━━━ Data to examine ━━━
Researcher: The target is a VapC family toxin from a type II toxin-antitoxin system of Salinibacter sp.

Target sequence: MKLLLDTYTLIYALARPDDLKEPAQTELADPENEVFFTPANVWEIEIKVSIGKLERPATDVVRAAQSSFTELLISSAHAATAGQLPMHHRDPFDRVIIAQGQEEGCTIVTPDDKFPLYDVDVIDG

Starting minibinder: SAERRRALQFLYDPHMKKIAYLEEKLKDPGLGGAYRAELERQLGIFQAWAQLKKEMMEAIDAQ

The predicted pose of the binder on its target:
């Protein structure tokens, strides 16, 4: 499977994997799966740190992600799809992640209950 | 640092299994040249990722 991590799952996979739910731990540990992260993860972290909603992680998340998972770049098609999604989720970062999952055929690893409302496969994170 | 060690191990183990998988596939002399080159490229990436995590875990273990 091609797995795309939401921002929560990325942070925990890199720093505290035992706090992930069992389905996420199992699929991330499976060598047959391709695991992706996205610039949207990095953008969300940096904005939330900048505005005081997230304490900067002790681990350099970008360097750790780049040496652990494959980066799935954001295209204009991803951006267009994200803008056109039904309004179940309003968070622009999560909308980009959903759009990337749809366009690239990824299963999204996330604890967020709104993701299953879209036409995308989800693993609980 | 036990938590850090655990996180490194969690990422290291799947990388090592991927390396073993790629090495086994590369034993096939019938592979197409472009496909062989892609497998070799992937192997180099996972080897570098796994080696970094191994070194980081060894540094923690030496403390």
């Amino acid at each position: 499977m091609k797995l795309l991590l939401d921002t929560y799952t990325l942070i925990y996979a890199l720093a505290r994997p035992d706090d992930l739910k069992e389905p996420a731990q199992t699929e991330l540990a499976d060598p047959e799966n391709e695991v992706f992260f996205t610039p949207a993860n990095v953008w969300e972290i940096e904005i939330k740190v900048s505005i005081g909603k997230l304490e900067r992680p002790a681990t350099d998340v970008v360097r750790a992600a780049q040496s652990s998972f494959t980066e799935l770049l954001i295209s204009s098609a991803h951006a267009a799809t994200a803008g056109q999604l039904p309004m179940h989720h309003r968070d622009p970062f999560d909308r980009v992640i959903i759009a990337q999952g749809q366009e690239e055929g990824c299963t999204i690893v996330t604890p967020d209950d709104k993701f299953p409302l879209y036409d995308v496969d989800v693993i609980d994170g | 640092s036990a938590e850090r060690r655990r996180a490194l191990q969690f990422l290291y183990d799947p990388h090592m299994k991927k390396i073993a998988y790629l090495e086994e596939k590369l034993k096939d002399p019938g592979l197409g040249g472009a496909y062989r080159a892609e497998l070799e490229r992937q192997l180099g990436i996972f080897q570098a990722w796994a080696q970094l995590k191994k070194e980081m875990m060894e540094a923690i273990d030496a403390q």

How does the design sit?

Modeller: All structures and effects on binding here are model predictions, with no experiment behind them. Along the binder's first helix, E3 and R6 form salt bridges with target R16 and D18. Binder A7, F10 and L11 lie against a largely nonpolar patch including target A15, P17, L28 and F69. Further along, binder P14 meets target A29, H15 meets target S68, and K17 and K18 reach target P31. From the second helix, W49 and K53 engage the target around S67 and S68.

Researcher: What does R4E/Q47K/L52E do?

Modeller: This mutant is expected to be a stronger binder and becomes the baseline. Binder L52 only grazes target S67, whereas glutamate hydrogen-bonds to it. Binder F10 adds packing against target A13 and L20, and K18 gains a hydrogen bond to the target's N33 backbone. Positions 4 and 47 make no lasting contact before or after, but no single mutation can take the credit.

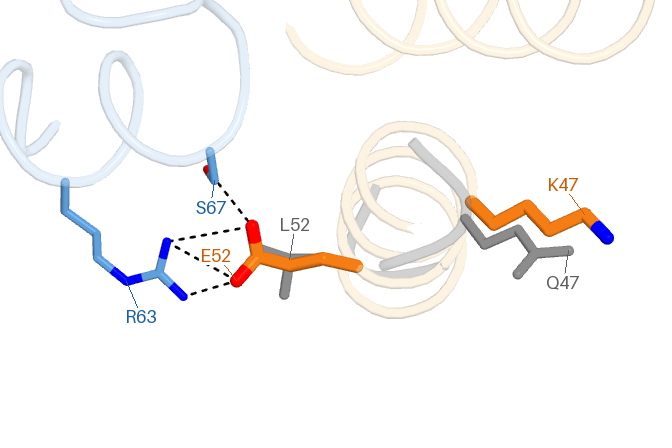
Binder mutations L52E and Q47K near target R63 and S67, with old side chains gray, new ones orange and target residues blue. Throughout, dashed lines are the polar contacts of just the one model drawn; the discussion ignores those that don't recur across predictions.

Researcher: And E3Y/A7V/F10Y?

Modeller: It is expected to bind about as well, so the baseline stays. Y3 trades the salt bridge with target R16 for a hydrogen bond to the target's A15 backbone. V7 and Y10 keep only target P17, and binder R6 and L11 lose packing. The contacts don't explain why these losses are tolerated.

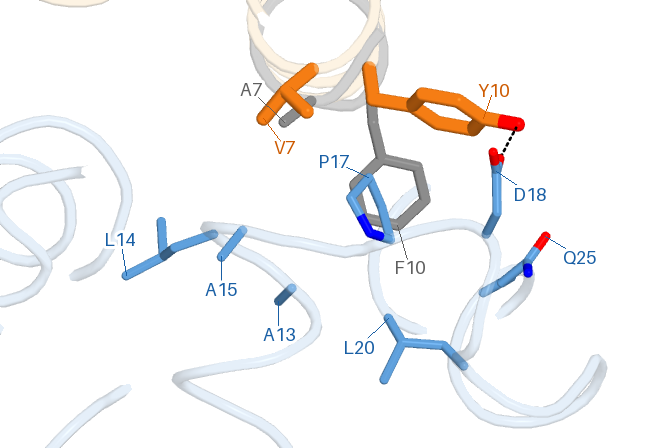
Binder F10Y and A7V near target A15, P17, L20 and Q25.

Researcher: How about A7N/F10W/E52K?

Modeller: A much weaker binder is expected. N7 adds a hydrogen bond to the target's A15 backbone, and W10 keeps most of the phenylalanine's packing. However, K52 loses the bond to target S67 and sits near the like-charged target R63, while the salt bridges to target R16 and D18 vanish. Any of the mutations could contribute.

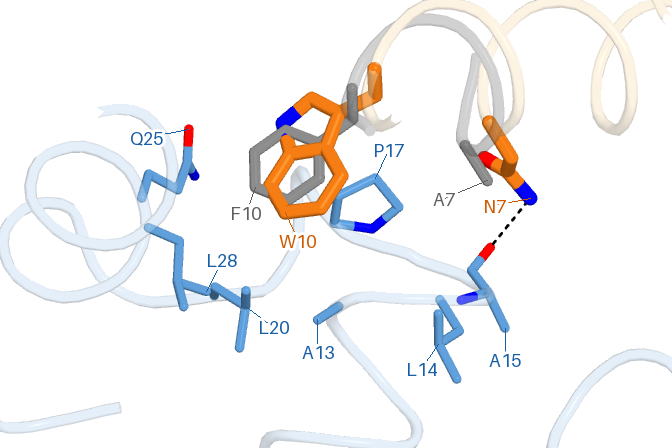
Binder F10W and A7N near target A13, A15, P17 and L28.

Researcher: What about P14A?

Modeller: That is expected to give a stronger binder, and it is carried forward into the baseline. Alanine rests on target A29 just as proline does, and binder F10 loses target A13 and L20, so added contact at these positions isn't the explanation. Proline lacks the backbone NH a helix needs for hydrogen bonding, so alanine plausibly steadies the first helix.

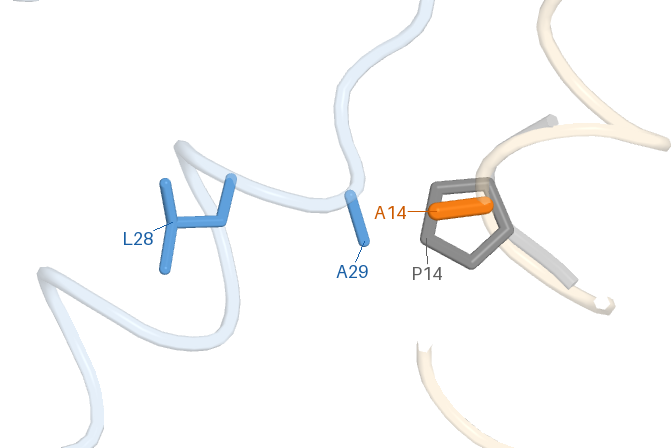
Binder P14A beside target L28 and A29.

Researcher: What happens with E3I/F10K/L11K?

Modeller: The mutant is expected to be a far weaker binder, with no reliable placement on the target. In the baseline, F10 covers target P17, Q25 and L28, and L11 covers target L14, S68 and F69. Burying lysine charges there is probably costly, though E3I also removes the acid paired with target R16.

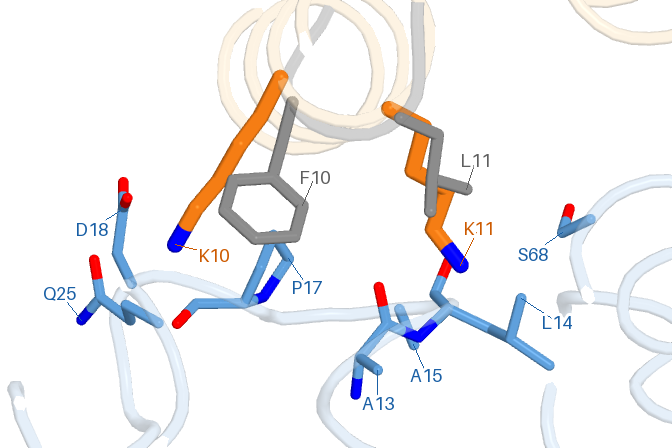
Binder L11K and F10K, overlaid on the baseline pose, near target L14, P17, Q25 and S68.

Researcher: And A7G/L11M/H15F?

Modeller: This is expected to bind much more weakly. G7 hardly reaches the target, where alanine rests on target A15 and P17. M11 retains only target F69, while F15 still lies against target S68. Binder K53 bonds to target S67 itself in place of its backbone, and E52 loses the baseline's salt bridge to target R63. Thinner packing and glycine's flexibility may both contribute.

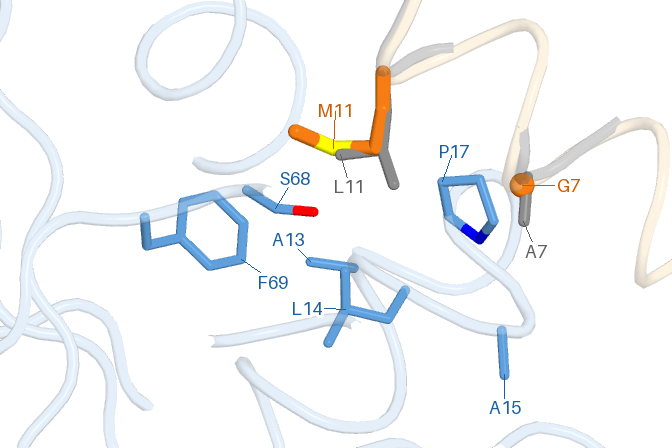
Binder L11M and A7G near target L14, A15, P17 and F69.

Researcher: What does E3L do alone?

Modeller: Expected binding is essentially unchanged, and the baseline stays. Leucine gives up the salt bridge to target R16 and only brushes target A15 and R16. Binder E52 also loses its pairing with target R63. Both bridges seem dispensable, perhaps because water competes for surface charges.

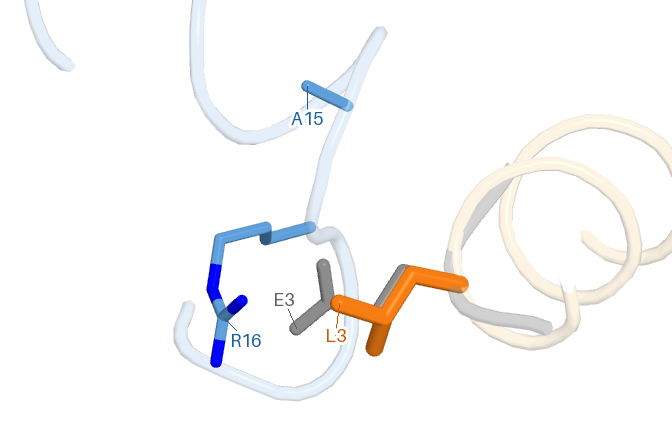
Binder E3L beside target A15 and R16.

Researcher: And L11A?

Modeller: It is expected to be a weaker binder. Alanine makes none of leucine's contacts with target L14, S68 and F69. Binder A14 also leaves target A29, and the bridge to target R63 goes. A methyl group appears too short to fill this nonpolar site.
━━━
### Exercise details
Would you write out each entry word for word and omit the images?

### Solution for this problem
Researcher: The target is a VapC family toxin from a type II toxin-antitoxin system of Salinibacter sp.

Target sequence: MKLLLDTYTLIYALARPDDLKEPAQTELADPENEVFFTPANVWEIEIKVSIGKLERPATDVVRAAQSSFTELLISSAHAATAGQLPMHHRDPFDRVIIAQGQEEGCTIVTPDDKFPLYDVDVIDG

Starting minibinder: SAERRRALQFLYDPHMKKIAYLEEKLKDPGLGGAYRAELERQLGIFQAWAQLKKEMMEAIDAQ

The predicted pose of the binder on its target:
């Protein structure tokens, strides 16, 4: 499977994997799966740190992600799809992640209950 | 640092299994040249990722 991590799952996979739910731990540990992260993860972290909603992680998340998972770049098609999604989720970062999952055929690893409302496969994170 | 060690191990183990998988596939002399080159490229990436995590875990273990 091609797995795309939401921002929560990325942070925990890199720093505290035992706090992930069992389905996420199992699929991330499976060598047959391709695991992706996205610039949207990095953008969300940096904005939330900048505005005081997230304490900067002790681990350099970008360097750790780049040496652990494959980066799935954001295209204009991803951006267009994200803008056109039904309004179940309003968070622009999560909308980009959903759009990337749809366009690239990824299963999204996330604890967020709104993701299953879209036409995308989800693993609980 | 036990938590850090655990996180490194969690990422290291799947990388090592991927390396073993790629090495086994590369034993096939019938592979197409472009496909062989892609497998070799992937192997180099996972080897570098796994080696970094191994070194980081060894540094923690030496403390």
């Amino acid at each position: 499977m091609k797995l795309l991590l939401d921002t929560y799952t990325l942070i925990y996979a890199l720093a505290r994997p035992d706090d992930l739910k069992e389905p996420a731990q199992t699929e991330l540990a499976d060598p047959e799966n391709e695991v992706f992260f996205t610039p949207a993860n990095v953008w969300e972290i940096e904005i939330k740190v900048s505005i005081g909603k997230l304490e900067r992680p002790a681990t350099d998340v970008v360097r750790a992600a780049q040496s652990s998972f494959t980066e799935l770049l954001i295209s204009s098609a991803h951006a267009a799809t994200a803008g056109q999604l039904p309004m179940h989720h309003r968070d622009p970062f999560d909308r980009v992640i959903i759009a990337q999952g749809q366009e690239e055929g990824c299963t999204i690893v996330t604890p967020d209950d709104k993701f299953p409302l879209y036409d995308v496969d989800v693993i609980d994170g | 640092s036990a938590e850090r060690r655990r996180a490194l191990q969690f990422l290291y183990d799947p990388h090592m299994k991927k390396i073993a998988y790629l090495e086994e596939k590369l034993k096939d002399p019938g592979l197409g040249g472009a496909y062989r080159a892609e497998l070799e490229r992937q192997l180099g990436i996972f080897q570098a990722w796994a080696q970094l995590k191994k070194e980081m875990m060894e540094a923690i273990d030496a403390q």

How does the design sit?

Modeller: All structures and effects on binding here are model predictions, with no experiment behind them. Along the binder's first helix, E3 and R6 form salt bridges with target R16 and D18. Binder A7, F10 and L11 lie against a largely nonpolar patch including target A15, P17, L28 and F69. Further along, binder P14 meets target A29, H15 meets target S68, and K17 and K18 reach target P31. From the second helix, W49 and K53 engage the target around S67 and S68.

Researcher: What does R4E/Q47K/L52E do?

Modeller: This mutant is expected to be a stronger binder and becomes the baseline. Binder L52 only grazes target S67, whereas glutamate hydrogen-bonds to it. Binder F10 adds packing against target A13 and L20, and K18 gains a hydrogen bond to the target's N33 backbone. Positions 4 and 47 make no lasting contact before or after, but no single mutation can take the credit.

Binder mutations L52E and Q47K near target R63 and S67, with old side chains gray, new ones orange and target residues blue. Throughout, dashed lines are the polar contacts of just the one model drawn; the discussion ignores those that don't recur across predictions.

Researcher: And E3Y/A7V/F10Y?

Modeller: It is expected to bind about as well, so the baseline stays. Y3 trades the salt bridge with target R16 for a hydrogen bond to the target's A15 backbone. V7 and Y10 keep only target P17, and binder R6 and L11 lose packing. The contacts don't explain why these losses are tolerated.

Binder F10Y and A7V near target A15, P17, L20 and Q25.

Researcher: How about A7N/F10W/E52K?

Modeller: A much weaker binder is expected. N7 adds a hydrogen bond to the target's A15 backbone, and W10 keeps most of the phenylalanine's packing. However, K52 loses the bond to target S67 and sits near the like-charged target R63, while the salt bridges to target R16 and D18 vanish. Any of the mutations could contribute.

Binder F10W and A7N near target A13, A15, P17 and L28.

Researcher: What about P14A?

Modeller: That is expected to give a stronger binder, and it is carried forward into the baseline. Alanine rests on target A29 just as proline does, and binder F10 loses target A13 and L20, so added contact at these positions isn't the explanation. Proline lacks the backbone NH a helix needs for hydrogen bonding, so alanine plausibly steadies the first helix.

Binder P14A beside target L28 and A29.

Researcher: What happens with E3I/F10K/L11K?

Modeller: The mutant is expected to be a far weaker binder, with no reliable placement on the target. In the baseline, F10 covers target P17, Q25 and L28, and L11 covers target L14, S68 and F69. Burying lysine charges there is probably costly, though E3I also removes the acid paired with target R16.

Binder L11K and F10K, overlaid on the baseline pose, near target L14, P17, Q25 and S68.

Researcher: And A7G/L11M/H15F?

Modeller: This is expected to bind much more weakly. G7 hardly reaches the target, where alanine rests on target A15 and P17. M11 retains only target F69, while F15 still lies against target S68. Binder K53 bonds to target S67 itself in place of its backbone, and E52 loses the baseline's salt bridge to target R63. Thinner packing and glycine's flexibility may both contribute.

Binder L11M and A7G near target L14, A15, P17 and F69.

Researcher: What does E3L do alone?

Modeller: Expected binding is essentially unchanged, and the baseline stays. Leucine gives up the salt bridge to target R16 and only brushes target A15 and R16. Binder E52 also loses its pairing with target R63. Both bridges seem dispensable, perhaps because water competes for surface charges.

Binder E3L beside target A15 and R16.

Researcher: And L11A?

Modeller: It is expected to be a weaker binder. Alanine makes none of leucine's contacts with target L14, S68 and F69. Binder A14 also leaves target A29, and the bridge to target R63 goes. A methyl group appears too short to fill this nonpolar site.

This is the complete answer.